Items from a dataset

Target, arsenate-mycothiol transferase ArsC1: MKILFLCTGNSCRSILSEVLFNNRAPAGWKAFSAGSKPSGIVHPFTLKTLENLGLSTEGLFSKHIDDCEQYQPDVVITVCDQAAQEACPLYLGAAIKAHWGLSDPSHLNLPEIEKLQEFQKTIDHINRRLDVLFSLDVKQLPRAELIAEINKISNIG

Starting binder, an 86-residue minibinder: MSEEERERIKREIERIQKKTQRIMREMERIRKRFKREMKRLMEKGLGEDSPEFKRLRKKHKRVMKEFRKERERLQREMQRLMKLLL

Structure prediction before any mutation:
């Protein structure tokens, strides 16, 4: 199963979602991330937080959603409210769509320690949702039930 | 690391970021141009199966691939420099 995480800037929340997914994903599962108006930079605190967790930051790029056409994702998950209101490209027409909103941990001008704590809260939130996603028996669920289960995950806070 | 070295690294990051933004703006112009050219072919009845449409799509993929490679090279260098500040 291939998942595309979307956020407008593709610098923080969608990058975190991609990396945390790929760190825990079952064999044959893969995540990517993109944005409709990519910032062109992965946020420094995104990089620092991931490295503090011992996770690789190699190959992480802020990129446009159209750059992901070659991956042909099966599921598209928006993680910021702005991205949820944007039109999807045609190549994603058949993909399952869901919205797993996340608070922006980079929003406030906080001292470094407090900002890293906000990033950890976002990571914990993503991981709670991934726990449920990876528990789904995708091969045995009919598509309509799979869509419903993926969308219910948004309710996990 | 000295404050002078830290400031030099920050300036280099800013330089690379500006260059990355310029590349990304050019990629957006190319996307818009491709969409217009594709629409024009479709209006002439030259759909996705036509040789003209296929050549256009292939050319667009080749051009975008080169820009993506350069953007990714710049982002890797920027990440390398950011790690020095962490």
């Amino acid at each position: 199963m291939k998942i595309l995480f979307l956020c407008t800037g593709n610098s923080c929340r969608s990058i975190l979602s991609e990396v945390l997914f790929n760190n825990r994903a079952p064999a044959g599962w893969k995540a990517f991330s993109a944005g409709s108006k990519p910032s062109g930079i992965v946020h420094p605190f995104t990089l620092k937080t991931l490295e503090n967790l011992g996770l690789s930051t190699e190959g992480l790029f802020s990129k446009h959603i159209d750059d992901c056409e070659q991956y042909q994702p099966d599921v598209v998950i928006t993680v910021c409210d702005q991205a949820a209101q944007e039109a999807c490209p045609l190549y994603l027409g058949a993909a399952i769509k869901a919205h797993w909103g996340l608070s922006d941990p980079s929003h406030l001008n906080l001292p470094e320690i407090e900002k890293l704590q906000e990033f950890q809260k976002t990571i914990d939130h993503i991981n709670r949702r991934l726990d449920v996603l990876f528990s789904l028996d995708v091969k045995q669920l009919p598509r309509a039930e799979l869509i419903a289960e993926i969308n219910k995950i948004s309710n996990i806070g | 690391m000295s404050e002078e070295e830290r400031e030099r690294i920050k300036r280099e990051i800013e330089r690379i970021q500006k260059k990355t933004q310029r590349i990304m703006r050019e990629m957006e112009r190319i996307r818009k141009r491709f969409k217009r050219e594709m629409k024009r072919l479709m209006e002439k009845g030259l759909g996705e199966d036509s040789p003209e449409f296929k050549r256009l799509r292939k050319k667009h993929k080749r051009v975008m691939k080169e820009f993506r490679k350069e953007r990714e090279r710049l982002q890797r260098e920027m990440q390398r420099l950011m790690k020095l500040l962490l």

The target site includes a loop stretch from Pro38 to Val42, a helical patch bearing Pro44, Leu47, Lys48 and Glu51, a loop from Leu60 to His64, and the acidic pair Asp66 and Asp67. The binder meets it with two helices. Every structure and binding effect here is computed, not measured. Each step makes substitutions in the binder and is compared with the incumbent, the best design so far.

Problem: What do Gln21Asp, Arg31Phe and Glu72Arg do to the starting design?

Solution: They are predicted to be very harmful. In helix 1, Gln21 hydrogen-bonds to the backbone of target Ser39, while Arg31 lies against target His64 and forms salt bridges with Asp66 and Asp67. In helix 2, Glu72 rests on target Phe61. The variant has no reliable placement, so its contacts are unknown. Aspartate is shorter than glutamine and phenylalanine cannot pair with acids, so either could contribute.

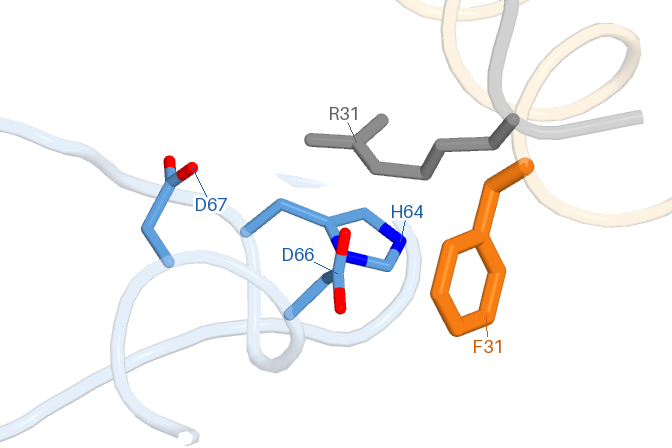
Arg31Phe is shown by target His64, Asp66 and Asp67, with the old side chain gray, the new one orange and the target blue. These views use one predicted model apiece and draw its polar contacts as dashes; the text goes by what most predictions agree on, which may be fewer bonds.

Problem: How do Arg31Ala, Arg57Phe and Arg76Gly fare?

Your task:
Search the data for "Problem" and list every line in which it occurs.

Response below:
Problem: What do Gln21Asp, Arg31Phe and Glu72Arg do to the starting design?
Problem: How do Arg31Ala, Arg57Phe and Arg76Gly fare?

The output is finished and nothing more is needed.